Exercise materials:

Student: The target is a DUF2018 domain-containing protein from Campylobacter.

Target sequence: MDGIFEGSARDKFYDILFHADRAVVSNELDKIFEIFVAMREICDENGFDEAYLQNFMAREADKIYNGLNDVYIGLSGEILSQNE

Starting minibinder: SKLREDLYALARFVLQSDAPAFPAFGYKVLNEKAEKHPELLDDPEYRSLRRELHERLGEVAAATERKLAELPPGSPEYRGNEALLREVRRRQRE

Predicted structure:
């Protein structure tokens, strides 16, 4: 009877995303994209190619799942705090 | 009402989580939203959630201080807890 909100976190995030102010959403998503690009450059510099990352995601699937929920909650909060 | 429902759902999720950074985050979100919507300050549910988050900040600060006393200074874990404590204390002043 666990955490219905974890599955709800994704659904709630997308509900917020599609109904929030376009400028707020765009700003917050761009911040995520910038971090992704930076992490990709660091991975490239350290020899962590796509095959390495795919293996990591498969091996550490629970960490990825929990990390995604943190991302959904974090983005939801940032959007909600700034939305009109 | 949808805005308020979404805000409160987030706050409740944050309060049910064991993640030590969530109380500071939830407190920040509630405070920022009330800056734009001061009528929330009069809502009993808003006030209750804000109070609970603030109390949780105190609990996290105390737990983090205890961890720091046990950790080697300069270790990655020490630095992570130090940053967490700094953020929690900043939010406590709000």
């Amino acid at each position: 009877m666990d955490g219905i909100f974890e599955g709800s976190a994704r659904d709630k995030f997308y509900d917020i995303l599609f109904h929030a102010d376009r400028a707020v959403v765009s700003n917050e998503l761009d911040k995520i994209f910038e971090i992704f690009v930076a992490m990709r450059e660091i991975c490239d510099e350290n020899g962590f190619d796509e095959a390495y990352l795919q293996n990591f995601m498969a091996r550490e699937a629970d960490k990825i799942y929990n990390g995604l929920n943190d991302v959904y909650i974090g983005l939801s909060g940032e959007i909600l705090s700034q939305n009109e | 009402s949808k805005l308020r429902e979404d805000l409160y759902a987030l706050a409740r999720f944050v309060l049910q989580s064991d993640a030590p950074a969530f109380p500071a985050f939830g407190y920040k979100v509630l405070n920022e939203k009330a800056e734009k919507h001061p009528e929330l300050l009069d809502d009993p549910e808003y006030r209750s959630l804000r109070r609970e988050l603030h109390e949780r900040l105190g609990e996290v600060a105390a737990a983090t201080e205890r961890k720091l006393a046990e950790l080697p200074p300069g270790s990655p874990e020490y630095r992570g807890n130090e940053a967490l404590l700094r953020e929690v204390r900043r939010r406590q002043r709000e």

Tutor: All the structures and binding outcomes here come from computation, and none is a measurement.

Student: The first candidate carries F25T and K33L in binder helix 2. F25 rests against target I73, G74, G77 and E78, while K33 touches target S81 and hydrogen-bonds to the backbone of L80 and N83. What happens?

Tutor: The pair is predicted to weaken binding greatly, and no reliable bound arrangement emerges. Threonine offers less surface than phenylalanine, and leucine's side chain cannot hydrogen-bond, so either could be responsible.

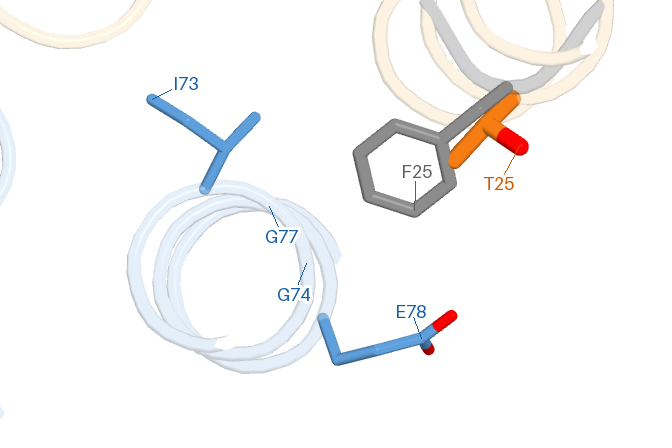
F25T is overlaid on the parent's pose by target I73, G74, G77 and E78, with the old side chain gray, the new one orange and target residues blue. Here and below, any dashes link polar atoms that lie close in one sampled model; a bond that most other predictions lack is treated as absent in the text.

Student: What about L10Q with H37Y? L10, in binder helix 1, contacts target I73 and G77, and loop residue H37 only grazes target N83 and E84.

* * *

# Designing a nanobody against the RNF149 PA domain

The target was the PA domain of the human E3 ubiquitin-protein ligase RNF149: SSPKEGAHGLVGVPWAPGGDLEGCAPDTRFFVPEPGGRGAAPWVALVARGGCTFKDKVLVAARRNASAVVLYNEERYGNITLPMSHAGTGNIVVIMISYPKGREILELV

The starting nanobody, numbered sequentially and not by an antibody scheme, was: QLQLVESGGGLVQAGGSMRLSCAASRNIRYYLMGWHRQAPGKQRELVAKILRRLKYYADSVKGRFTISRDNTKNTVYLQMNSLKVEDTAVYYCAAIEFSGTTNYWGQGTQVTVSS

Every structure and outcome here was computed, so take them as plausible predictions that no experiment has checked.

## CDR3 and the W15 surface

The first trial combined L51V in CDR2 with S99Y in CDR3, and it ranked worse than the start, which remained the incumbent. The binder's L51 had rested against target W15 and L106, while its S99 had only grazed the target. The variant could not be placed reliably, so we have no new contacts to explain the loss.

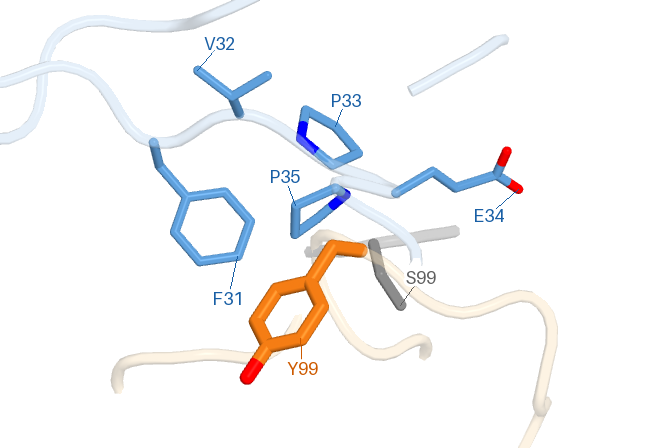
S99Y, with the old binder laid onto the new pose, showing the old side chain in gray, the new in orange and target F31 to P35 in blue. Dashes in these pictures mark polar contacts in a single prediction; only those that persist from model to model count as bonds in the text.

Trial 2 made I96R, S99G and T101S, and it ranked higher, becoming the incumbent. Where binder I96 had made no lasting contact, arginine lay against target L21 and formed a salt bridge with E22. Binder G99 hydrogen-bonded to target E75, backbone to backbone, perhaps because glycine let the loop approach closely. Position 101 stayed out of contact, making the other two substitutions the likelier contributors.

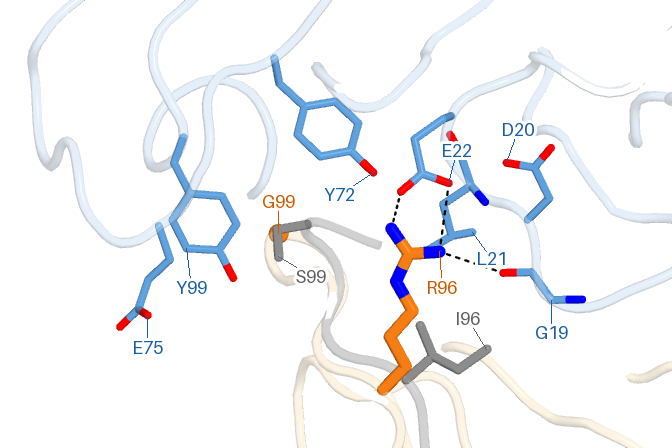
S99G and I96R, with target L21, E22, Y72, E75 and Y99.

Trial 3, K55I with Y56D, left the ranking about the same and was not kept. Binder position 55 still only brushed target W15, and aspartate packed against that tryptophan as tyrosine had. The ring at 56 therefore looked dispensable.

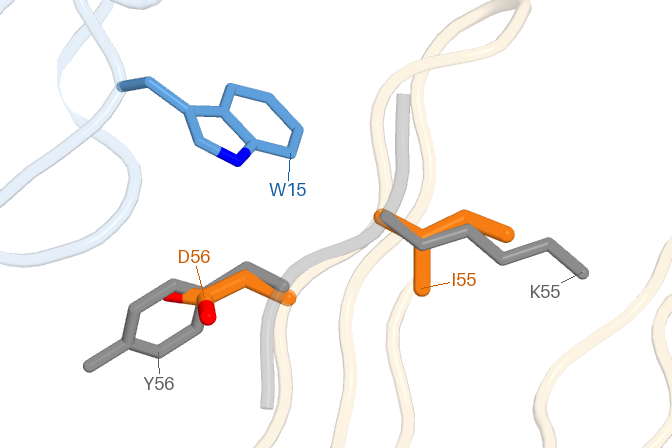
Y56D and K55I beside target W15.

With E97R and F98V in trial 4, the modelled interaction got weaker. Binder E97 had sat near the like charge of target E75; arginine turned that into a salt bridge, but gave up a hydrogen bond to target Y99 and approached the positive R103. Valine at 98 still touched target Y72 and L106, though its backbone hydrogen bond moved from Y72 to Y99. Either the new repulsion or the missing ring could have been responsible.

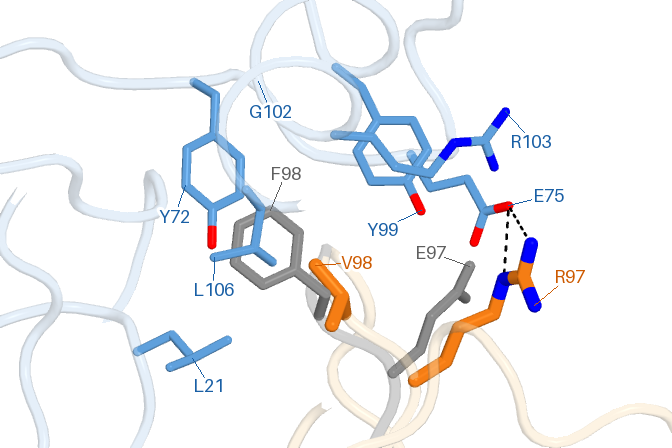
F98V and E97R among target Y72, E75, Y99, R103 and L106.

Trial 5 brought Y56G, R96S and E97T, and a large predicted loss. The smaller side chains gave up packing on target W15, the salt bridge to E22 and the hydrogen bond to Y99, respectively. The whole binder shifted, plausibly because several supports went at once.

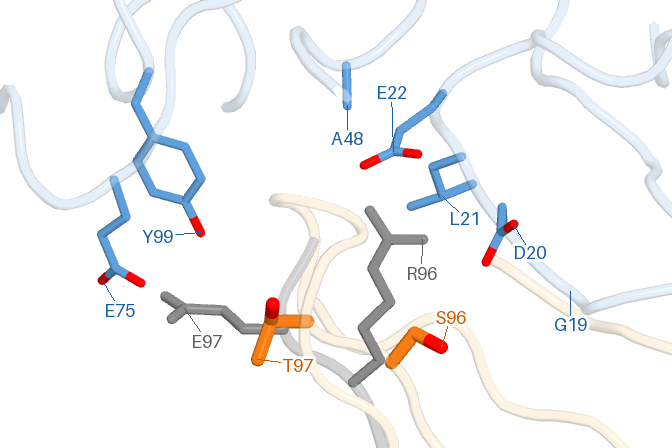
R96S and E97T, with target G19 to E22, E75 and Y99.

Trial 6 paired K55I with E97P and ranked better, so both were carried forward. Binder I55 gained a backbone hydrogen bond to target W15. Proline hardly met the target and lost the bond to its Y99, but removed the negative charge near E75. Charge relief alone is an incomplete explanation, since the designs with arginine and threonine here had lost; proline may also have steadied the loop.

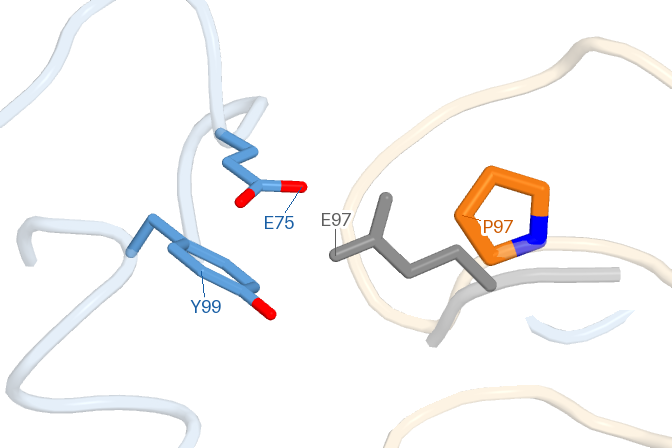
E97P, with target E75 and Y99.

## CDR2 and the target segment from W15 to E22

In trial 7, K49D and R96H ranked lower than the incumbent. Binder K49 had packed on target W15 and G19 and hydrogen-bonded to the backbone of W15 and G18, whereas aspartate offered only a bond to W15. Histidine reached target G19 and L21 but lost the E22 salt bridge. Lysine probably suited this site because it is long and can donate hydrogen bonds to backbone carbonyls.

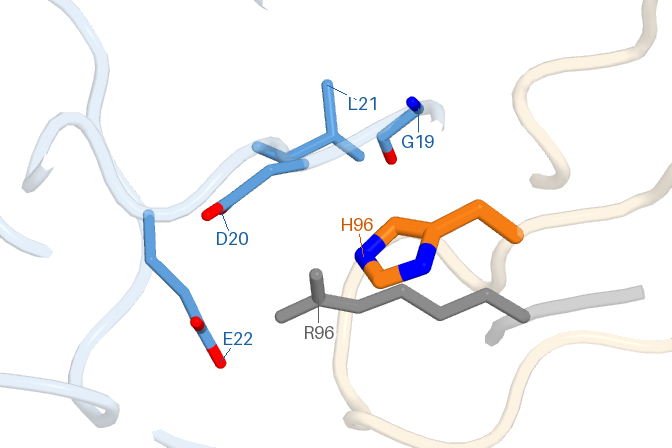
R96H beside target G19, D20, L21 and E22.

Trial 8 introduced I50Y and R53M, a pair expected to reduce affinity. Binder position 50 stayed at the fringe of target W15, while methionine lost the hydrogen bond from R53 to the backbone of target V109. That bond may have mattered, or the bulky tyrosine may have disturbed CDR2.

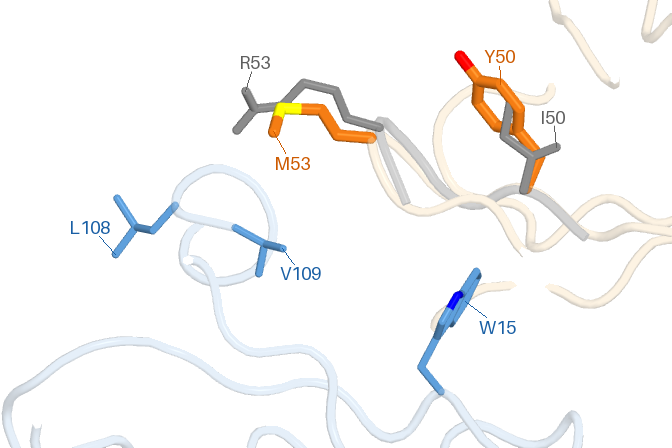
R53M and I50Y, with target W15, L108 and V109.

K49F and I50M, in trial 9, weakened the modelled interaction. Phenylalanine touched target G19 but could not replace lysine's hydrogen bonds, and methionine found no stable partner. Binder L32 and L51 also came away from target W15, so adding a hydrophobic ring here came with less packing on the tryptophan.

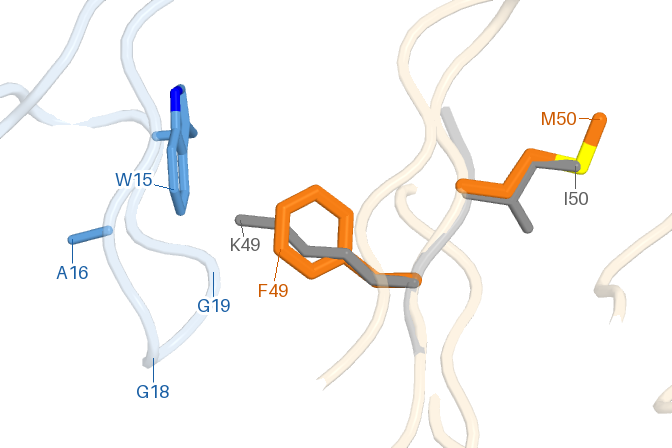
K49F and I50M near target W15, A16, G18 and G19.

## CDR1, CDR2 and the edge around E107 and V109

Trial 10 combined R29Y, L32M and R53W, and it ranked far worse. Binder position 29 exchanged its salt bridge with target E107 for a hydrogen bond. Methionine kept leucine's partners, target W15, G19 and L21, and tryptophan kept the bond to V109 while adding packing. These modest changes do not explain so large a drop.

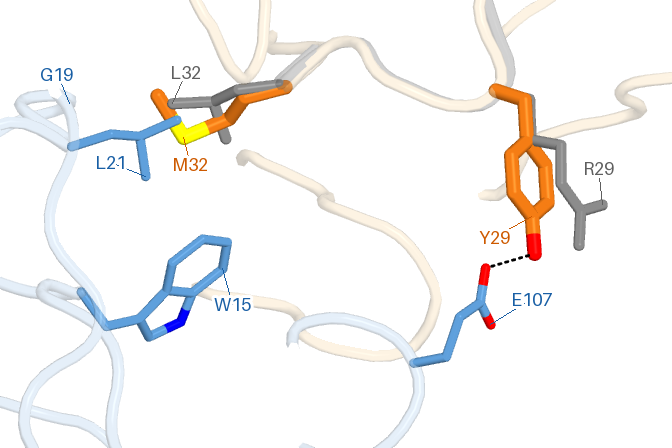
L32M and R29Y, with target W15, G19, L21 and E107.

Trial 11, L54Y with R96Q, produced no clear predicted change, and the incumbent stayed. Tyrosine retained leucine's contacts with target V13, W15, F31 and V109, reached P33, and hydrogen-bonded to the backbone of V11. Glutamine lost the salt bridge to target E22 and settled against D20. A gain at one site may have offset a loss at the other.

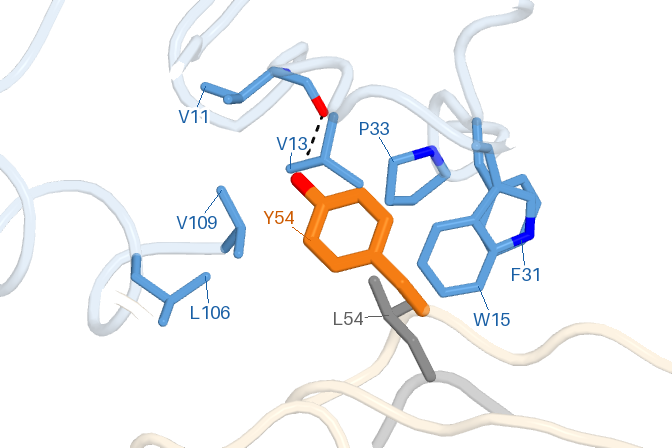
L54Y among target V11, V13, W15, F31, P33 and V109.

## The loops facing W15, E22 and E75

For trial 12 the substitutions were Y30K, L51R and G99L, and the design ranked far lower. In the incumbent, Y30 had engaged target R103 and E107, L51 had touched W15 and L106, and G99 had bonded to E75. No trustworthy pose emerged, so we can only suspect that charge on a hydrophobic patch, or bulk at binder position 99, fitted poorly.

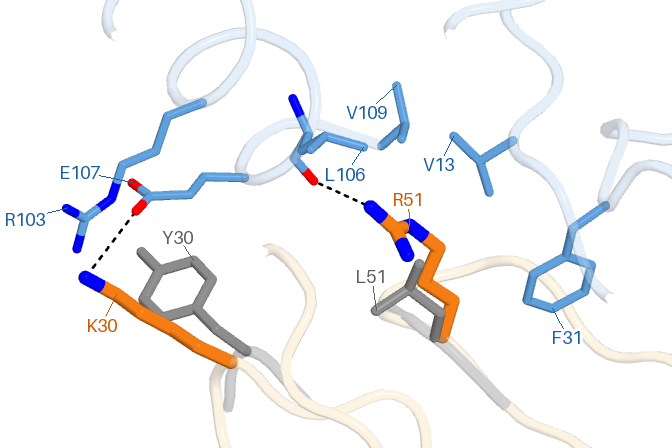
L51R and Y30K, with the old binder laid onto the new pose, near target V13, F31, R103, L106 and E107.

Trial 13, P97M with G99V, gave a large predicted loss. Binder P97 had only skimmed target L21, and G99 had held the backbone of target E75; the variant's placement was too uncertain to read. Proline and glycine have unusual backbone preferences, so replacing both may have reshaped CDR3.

Exercise:
From the material above, give again exactly the lines from the one that contains "Trial 5 brought" through the one that contains "R53M and I50Y, with", and leave out the pictures.

Answer space:
Trial 5 brought Y56G, R96S and E97T, and a large predicted loss. The smaller side chains gave up packing on target W15, the salt bridge to E22 and the hydrogen bond to Y99, respectively. The whole binder shifted, plausibly because several supports went at once.

R96S and E97T, with target G19 to E22, E75 and Y99.

Trial 6 paired K55I with E97P and ranked better, so both were carried forward. Binder I55 gained a backbone hydrogen bond to target W15. Proline hardly met the target and lost the bond to its Y99, but removed the negative charge near E75. Charge relief alone is an incomplete explanation, since the designs with arginine and threonine here had lost; proline may also have steadied the loop.

E97P, with target E75 and Y99.

## CDR2 and the target segment from W15 to E22

In trial 7, K49D and R96H ranked lower than the incumbent. Binder K49 had packed on target W15 and G19 and hydrogen-bonded to the backbone of W15 and G18, whereas aspartate offered only a bond to W15. Histidine reached target G19 and L21 but lost the E22 salt bridge. Lysine probably suited this site because it is long and can donate hydrogen bonds to backbone carbonyls.

R96H beside target G19, D20, L21 and E22.

Trial 8 introduced I50Y and R53M, a pair expected to reduce affinity. Binder position 50 stayed at the fringe of target W15, while methionine lost the hydrogen bond from R53 to the backbone of target V109. That bond may have mattered, or the bulky tyrosine may have disturbed CDR2.

R53M and I50Y, with target W15, L108 and V109.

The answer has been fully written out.